В последних словах прозвучала добродушная и тонкая ирония.
— Не хочешь ли теперь лечь на операционный стол?
— Нет, благодарю вас. Не время. Сначала нужно сделать «операцию» Гитлеру, а там будет видно.
Абдурахманов снова захохотал, и его веселый молодой смех отдался эхом в тишине занесенного снегом проспекта.
…Только два ханковца неразлучно коротали блокадную зиму — Шура и я. Нам было легко вдвоем. Никакие трудности жизни не могли нас сломить.
Целые дни мы проводили на работе в разных этажах обширного здания. Поздним вечером мы поднимались по бесчисленным каменным ступеням в нашу мрачную комнату, зажигали огонь, накидывали на себя шинели и садились к столу. За высоким окном, из которого до войны, должно быть, была видна половина города, рвались снаряды, выла метель, глухо слышались отрывистые гудки машин, привозивших хлеб с далекой Ладожской трассы.
— Как хорошо, что мы вместе! — говорила Шура. — Я забыла, что такое усталость. Я могла бы работать еще ночь и еще день.

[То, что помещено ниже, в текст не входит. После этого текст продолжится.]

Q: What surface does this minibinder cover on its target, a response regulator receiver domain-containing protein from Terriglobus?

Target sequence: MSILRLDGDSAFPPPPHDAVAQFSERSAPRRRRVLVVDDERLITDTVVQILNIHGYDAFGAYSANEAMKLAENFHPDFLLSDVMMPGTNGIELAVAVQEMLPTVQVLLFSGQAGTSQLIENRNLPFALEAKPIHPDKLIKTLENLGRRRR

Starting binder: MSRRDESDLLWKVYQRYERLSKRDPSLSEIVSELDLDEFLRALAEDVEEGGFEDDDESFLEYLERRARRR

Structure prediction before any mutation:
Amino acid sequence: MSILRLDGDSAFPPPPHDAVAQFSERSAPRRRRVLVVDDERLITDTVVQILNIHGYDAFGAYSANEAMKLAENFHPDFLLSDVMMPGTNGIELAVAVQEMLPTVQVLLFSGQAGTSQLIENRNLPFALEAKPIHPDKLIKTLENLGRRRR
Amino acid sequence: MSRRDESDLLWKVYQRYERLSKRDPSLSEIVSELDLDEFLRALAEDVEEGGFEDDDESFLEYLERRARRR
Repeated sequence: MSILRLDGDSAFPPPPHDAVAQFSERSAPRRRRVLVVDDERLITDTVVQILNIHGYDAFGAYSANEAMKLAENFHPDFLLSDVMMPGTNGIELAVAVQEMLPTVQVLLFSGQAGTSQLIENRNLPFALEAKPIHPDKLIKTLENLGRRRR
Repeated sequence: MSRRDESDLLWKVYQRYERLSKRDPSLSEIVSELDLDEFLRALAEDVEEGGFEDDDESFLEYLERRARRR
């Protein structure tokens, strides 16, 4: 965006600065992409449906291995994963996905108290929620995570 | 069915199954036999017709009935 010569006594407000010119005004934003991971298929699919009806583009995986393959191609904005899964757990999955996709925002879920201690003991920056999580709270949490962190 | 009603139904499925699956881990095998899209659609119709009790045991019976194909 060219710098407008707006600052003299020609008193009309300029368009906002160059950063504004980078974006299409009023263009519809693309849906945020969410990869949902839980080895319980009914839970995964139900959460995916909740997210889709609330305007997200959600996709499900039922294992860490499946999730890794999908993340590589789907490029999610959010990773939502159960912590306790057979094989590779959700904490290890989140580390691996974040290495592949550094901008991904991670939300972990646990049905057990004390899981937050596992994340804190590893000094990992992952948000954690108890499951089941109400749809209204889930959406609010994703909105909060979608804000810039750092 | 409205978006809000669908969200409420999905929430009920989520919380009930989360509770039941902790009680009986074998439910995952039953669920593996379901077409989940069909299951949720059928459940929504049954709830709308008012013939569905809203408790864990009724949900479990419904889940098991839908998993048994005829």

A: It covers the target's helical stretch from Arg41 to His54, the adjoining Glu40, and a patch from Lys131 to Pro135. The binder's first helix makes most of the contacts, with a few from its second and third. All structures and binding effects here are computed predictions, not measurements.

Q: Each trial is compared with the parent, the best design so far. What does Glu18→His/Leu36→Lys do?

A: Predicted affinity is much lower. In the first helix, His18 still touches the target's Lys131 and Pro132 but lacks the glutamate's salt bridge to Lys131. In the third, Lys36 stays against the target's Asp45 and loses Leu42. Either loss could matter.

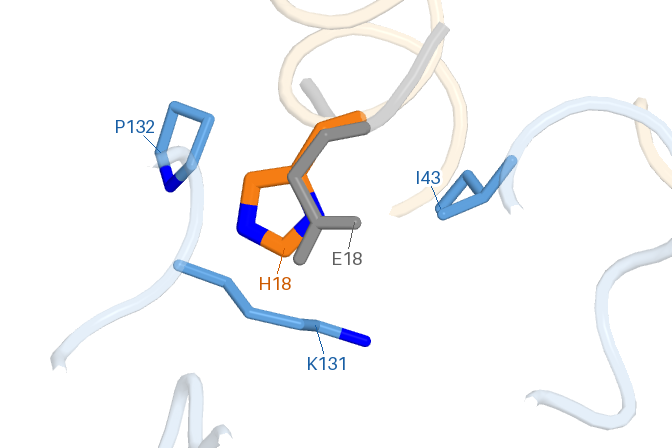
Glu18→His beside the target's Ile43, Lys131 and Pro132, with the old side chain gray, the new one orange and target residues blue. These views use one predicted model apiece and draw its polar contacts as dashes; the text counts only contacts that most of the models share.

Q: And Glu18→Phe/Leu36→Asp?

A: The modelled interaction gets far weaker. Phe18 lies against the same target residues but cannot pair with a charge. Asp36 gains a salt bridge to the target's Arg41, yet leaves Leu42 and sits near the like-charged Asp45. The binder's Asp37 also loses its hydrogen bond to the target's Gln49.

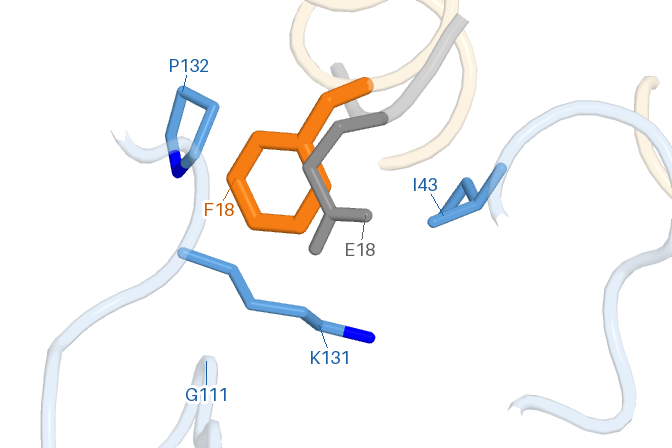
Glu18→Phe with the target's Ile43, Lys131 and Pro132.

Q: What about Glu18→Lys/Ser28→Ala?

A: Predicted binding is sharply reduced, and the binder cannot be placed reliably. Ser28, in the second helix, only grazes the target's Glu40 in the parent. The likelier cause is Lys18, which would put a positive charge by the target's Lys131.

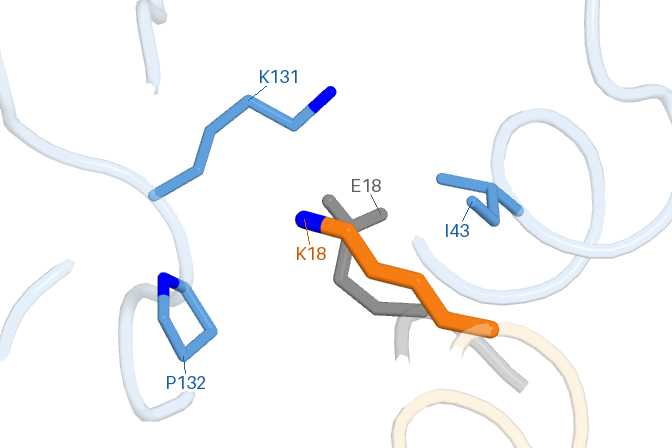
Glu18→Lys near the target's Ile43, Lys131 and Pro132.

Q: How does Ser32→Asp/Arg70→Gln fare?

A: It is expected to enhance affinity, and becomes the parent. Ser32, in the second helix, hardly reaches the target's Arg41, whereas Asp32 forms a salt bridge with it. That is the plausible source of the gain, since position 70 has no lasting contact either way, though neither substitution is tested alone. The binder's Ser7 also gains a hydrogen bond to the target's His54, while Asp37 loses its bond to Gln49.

Мы говорили о наших повседневных делах, о раненых, вспоминали мелочи прошедшего дня, радостно делились своими успехами и больно переживали постигавшие нас неудачи. Потом пили чай и читали, напрягая зрение, с трудом различая буквы. Шура любила читать вслух. Она садилась поближе к коптилкам и раскрывала томик Чехова, Толстого, Диккенса или Мопассана. Я отодвигался в тень, прислонялся к стене и с наслаждением слушал.
— Ты знаешь, — перебил я однажды Шуру, охваченный мечтой о будущем. — После войны мы уедем в какой-нибудь маленький южный городишко. Там не будет этого ужасного холода. Мы снимем домик в саду и купим самую яркую, двухсотсвечевую лампу… Мне лично надоели коптилки…
В один из вечеров первых чисел марта мы пришли домой раньше обыкновенного. Я принес из отделения большой кувшин с кипятком, и мы стали пить чай, правда — не сладкий и не настоящий, но зато приятно обжигающий губы.